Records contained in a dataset
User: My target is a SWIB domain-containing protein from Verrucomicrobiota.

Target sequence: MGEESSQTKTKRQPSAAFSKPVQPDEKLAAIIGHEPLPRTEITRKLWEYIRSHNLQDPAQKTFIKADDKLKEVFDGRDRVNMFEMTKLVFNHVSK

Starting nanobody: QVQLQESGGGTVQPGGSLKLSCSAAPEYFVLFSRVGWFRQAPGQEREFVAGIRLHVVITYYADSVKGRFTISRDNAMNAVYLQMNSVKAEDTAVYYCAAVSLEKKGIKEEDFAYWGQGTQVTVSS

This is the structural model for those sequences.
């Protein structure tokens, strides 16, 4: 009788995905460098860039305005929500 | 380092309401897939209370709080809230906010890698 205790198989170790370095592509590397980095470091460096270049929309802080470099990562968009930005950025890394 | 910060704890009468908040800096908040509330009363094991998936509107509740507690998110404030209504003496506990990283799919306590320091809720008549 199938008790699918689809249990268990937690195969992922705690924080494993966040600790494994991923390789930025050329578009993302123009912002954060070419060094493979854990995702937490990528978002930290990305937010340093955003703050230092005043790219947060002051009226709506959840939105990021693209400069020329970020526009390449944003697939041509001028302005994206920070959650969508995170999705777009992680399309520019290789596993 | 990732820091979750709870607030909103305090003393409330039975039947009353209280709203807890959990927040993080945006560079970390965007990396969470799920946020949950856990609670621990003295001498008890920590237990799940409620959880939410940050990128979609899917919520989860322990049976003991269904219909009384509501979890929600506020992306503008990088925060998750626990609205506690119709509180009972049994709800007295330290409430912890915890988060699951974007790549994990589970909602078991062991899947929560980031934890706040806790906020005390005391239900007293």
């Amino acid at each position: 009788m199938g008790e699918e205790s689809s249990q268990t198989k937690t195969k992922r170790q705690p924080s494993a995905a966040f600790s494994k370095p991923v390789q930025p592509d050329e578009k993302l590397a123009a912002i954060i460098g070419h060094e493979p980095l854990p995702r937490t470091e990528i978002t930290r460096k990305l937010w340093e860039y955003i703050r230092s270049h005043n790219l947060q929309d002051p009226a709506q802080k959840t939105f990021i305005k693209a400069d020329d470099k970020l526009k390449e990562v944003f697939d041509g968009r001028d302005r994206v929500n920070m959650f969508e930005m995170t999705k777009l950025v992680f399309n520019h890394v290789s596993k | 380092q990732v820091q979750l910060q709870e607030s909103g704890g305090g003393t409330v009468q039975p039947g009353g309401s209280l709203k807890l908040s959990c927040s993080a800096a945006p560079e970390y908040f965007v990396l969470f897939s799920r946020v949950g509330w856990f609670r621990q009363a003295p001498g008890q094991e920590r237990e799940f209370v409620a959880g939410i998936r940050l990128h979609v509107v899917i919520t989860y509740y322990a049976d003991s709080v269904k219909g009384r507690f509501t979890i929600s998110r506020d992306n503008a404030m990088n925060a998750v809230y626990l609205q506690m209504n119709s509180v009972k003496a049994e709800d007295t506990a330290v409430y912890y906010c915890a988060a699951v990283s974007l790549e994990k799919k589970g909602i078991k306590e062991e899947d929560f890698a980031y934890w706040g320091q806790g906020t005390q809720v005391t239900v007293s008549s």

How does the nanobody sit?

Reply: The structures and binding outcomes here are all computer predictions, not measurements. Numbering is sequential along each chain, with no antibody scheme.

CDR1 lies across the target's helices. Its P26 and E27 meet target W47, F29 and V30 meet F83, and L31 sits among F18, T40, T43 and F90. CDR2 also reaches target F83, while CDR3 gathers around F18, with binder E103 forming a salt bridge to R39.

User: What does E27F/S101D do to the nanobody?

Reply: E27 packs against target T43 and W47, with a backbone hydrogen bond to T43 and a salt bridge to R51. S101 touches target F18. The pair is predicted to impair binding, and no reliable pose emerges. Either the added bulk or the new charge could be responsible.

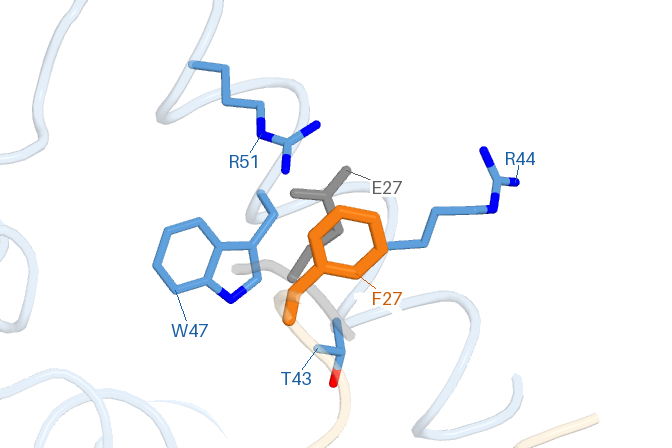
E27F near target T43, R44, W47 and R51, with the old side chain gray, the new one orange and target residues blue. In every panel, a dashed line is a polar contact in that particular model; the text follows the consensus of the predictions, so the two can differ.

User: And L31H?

TASK INSTRUCTIONS: Copy every line from the records above that contains the string "User".

TASK ANSWER:
User: My target is a SWIB domain-containing protein from Verrucomicrobiota.
User: What does E27F/S101D do to the nanobody?
User: And L31H?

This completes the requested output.